I think my biggest challenge right now is actually a collection of two smaller challenges. One of them is more personal/time management, and the other deals directly with coursework and the digital media program.
Firstly, I have to work full time in order to support myself, but I also have to be a full time digital media student because the program isn't offered part time. At the end of the day I am so exhausted from leading a double life that I rarely go out with friends or leave time to relax and collect myself. I started this crazy schedule in the fall of 2006, so by now it's taken quite a toll on me. Also, due to my work schedule, it's very hard for me to get to campus (especially for group projects) since I schedule my work hours around class and I don't have a lot of other free time. I always seem to make it work, but it's tiring and challenging. Spending nights on campus to render while taking animation classes in Maya was one of the hardest times I've faced. Unfortunately it made me really dislike animation and Maya, even though if it was my full time job I'd be excited to do it each day and learn more. I just didn't have enough hours in the day.

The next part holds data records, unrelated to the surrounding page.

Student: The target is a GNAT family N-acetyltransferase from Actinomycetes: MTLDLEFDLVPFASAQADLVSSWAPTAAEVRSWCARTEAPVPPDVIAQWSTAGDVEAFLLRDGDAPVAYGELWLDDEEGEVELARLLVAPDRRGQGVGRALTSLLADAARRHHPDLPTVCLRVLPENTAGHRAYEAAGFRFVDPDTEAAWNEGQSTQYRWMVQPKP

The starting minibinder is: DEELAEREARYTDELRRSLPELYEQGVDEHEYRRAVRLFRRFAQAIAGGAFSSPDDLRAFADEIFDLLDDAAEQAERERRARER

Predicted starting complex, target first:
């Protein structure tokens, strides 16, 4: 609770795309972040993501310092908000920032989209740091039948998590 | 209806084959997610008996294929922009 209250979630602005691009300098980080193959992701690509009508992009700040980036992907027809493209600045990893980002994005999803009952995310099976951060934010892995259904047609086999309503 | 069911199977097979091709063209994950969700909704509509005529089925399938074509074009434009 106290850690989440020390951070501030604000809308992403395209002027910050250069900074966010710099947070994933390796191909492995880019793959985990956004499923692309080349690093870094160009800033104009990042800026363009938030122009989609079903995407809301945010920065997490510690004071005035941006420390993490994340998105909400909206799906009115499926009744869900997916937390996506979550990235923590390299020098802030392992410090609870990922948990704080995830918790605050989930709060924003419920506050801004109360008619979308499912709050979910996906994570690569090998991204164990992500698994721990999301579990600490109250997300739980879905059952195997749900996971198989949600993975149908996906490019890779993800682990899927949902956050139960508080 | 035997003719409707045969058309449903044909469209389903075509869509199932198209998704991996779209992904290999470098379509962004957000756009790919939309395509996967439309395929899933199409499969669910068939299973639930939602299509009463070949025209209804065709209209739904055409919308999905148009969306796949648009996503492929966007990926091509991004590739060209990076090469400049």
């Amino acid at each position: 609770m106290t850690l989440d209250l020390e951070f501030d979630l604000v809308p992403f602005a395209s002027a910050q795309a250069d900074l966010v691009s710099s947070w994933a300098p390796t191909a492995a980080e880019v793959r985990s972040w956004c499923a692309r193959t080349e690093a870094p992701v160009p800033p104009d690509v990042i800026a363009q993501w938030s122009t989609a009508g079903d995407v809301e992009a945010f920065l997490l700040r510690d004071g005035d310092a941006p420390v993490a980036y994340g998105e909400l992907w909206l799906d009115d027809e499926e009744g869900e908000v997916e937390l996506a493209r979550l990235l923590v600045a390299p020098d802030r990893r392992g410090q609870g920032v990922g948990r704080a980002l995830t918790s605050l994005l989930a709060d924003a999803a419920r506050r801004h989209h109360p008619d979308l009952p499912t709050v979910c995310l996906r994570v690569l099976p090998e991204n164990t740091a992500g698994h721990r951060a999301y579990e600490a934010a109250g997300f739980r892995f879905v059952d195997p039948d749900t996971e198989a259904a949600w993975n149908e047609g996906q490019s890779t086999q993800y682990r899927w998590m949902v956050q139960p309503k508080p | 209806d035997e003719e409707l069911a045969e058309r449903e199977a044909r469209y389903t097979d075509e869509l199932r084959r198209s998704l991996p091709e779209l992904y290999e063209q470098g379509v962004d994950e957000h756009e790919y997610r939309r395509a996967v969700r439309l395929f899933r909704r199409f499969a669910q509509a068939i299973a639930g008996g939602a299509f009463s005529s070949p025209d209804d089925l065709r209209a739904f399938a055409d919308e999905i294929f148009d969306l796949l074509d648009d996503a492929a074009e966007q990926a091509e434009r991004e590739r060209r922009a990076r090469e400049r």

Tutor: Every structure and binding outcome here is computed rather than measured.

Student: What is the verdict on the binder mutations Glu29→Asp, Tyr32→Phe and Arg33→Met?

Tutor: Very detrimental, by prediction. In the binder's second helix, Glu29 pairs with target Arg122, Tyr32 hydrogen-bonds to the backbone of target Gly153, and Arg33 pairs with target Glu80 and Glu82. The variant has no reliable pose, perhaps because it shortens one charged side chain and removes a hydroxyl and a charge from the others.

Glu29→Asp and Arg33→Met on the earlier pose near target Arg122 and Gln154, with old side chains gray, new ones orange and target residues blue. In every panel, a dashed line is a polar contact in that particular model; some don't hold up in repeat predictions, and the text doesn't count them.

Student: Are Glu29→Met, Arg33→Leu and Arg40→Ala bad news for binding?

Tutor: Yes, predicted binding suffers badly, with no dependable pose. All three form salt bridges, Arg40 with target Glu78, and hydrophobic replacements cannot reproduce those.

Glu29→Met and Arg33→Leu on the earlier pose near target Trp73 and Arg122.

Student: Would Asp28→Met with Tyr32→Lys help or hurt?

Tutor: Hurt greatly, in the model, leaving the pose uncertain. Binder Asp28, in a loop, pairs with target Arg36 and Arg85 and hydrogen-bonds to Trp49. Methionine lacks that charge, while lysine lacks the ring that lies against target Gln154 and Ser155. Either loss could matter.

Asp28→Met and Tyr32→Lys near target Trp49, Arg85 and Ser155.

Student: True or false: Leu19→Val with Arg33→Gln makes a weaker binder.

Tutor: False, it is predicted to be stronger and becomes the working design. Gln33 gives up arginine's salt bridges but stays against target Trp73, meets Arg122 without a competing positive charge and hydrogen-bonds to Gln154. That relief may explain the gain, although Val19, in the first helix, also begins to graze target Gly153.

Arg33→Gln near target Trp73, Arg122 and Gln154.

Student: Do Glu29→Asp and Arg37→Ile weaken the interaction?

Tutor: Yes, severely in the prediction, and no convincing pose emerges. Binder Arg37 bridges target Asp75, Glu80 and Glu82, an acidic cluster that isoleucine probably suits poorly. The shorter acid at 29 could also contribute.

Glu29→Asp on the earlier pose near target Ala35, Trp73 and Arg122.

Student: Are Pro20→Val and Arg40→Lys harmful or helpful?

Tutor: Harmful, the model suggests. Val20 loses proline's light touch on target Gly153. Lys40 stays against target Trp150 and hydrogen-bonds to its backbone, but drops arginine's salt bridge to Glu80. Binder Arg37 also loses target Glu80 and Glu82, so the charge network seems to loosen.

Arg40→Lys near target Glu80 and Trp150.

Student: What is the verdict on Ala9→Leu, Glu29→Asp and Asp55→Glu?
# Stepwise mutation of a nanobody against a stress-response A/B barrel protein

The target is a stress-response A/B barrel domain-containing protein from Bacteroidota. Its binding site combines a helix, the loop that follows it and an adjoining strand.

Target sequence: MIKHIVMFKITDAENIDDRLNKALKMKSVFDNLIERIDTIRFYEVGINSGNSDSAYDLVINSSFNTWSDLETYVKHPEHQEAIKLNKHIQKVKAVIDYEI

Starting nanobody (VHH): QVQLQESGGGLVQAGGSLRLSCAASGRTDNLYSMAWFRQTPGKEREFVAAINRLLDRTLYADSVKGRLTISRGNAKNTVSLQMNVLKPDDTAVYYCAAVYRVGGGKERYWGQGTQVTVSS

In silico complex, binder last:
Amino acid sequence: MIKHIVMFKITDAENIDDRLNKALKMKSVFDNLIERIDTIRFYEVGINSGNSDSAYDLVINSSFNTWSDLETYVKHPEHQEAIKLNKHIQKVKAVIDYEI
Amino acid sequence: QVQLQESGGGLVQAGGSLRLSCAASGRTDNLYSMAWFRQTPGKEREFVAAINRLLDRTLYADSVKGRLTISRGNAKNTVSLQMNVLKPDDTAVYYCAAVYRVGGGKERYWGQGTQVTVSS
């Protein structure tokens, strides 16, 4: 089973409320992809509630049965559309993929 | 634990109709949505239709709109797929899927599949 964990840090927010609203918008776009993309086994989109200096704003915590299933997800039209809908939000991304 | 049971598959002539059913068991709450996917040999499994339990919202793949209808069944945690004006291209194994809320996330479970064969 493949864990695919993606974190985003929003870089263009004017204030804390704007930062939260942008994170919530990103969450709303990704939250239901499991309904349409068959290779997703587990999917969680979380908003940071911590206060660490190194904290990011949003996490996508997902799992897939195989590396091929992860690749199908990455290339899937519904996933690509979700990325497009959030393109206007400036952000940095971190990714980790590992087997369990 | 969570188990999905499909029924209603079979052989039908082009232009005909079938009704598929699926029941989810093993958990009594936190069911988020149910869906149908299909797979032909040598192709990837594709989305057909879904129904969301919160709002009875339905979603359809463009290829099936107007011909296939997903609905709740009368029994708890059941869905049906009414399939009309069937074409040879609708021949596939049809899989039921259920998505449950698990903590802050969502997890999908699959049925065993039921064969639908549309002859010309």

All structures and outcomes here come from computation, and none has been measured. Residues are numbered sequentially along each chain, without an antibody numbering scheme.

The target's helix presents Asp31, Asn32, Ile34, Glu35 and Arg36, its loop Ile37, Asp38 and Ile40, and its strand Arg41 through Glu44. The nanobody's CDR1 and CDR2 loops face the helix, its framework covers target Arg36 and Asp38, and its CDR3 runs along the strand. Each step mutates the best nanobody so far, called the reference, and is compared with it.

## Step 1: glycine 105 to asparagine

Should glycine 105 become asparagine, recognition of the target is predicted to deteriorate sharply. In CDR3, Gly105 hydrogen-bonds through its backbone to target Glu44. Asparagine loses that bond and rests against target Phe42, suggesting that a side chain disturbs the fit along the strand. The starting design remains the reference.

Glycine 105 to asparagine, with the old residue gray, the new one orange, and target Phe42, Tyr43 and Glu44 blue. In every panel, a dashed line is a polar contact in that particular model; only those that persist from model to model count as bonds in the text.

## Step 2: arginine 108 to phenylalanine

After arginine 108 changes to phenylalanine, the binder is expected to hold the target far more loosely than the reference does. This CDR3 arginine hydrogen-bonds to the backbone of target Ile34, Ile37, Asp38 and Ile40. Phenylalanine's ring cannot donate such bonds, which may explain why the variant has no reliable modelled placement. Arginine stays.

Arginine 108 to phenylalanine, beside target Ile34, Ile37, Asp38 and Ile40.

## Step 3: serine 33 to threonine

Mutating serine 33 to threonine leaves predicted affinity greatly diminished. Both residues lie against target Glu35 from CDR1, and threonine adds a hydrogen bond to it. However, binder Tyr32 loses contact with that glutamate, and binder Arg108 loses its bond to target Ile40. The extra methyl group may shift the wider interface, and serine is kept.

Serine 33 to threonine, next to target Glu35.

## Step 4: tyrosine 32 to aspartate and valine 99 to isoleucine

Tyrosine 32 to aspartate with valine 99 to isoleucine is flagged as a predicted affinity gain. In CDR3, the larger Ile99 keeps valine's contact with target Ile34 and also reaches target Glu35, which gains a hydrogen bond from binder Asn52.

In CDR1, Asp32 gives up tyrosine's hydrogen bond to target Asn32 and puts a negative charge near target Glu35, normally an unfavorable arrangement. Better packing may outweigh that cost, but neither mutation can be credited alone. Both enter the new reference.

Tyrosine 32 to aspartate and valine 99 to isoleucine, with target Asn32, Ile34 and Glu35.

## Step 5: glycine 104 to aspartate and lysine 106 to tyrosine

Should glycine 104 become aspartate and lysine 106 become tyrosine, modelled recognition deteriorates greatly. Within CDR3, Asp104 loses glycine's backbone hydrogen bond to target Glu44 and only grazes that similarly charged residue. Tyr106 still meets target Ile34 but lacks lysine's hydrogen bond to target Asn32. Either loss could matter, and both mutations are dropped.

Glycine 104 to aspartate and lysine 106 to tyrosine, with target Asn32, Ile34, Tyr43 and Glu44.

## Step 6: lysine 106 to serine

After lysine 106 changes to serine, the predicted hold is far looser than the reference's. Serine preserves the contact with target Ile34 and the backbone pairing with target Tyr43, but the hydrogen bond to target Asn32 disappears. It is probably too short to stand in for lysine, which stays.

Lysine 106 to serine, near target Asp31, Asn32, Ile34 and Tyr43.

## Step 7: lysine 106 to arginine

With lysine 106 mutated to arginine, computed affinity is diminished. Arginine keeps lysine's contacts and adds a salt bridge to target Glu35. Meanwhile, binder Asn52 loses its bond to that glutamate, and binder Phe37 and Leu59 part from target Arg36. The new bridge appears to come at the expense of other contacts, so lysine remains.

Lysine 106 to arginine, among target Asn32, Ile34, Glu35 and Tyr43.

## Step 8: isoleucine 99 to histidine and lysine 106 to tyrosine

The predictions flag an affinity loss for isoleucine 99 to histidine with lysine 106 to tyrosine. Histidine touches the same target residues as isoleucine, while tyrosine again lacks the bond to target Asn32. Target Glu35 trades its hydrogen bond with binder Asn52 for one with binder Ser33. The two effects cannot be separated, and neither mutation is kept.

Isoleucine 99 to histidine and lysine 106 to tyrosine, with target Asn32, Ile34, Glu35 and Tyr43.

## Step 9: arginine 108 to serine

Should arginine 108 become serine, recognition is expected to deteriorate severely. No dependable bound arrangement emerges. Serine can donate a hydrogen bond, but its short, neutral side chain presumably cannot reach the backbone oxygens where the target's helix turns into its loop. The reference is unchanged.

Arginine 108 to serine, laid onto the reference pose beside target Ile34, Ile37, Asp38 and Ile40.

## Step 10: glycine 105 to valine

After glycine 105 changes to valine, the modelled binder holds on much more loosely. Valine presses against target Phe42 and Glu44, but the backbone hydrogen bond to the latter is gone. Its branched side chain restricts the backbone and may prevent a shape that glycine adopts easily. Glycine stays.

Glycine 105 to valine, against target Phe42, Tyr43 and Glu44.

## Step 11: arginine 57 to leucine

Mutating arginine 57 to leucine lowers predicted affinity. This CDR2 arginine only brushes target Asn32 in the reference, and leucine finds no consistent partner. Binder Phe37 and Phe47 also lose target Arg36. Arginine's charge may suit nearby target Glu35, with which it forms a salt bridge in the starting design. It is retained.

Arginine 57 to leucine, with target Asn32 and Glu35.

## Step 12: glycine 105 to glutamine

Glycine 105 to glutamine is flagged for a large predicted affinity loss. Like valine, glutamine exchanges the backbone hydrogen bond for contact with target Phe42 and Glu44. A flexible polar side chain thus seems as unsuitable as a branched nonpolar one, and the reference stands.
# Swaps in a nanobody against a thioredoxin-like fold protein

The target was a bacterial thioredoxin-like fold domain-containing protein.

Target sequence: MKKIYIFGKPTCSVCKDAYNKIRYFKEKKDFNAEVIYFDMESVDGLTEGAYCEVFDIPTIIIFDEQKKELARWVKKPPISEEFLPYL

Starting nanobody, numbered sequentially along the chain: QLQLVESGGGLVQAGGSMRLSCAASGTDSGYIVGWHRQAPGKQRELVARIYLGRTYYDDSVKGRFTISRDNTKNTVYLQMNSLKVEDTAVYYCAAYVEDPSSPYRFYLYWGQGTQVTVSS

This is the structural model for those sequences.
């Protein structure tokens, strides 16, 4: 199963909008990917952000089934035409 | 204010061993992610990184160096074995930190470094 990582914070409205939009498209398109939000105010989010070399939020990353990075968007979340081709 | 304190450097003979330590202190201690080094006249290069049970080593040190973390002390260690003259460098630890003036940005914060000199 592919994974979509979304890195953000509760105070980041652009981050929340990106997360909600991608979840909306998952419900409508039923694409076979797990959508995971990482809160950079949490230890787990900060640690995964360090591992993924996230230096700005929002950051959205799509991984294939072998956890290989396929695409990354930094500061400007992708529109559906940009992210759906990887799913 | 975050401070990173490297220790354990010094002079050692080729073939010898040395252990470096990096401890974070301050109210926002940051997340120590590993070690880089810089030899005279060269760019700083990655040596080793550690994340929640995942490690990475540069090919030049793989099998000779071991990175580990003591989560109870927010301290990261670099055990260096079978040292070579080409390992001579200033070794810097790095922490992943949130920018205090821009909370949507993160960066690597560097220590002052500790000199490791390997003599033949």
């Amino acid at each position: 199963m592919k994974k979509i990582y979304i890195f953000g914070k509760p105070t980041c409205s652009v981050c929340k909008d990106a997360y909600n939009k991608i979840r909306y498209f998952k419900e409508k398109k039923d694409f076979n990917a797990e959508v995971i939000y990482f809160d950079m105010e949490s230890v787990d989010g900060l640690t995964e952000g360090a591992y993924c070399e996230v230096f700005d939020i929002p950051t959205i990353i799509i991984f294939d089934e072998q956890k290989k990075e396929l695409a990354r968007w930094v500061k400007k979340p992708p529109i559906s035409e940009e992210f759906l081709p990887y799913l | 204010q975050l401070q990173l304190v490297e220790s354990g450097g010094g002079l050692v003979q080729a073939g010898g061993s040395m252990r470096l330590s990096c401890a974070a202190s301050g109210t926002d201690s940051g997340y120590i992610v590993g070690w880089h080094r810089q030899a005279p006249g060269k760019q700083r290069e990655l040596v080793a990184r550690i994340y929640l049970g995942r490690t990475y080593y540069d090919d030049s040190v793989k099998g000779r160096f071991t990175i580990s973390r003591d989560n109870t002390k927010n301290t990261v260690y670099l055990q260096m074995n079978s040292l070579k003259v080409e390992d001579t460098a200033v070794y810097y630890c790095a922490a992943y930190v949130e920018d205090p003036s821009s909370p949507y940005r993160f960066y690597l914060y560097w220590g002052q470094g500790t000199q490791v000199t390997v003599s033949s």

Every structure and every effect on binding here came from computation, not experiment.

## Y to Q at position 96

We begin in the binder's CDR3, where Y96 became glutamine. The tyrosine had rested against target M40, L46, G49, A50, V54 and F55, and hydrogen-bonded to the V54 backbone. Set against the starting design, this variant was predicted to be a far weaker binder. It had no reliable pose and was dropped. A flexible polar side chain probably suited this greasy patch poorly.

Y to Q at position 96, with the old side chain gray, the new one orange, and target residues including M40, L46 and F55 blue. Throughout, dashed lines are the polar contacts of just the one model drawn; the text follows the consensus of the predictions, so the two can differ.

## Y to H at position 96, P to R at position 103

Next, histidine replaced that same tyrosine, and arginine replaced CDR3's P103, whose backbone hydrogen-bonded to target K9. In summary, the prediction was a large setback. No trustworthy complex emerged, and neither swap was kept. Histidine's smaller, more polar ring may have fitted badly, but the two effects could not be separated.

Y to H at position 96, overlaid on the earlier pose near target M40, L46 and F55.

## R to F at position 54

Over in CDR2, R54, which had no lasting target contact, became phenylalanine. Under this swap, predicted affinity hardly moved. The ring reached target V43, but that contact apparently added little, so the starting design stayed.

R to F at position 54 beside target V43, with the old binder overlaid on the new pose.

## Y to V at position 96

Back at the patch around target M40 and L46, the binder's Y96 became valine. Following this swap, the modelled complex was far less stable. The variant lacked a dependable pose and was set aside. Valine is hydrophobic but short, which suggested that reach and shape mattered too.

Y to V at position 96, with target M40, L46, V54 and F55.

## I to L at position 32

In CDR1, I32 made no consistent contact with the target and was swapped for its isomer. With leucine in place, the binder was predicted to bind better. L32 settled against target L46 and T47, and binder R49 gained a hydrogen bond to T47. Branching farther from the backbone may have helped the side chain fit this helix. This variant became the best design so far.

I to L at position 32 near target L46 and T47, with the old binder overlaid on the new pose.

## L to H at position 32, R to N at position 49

My second big challenge is a lack of confidence in my work. At my job I know exactly what I'm doing, and I do it very well. I like that self assuredness, even though I don't like my job. When it comes to schoolwork and digital media, I always feel that my art skills aren't nearly good enough when compared with other students. I come from a programming background and was a computer science major at NYU, but I didn't want programming alone to be my life. That's why I decided to take a year off from school and transfer to Drexel. I feel pretty confident in my programming ability, but when it comes to artwork I've never been the kind of person to get praise for amazing artwork. I feel that I have to work twice as hard for a product that is half as good as naturally talented students. I hope through practice that I can break through this negativity. When I was very young I remember seeing other children's artwork and thinking it was great, but mine just looked like a mess no matter what I did. I think I gave up art then, instead of continuing to try. I'm willing to keep at it with the hopes that I can gain confidence and practice as I go.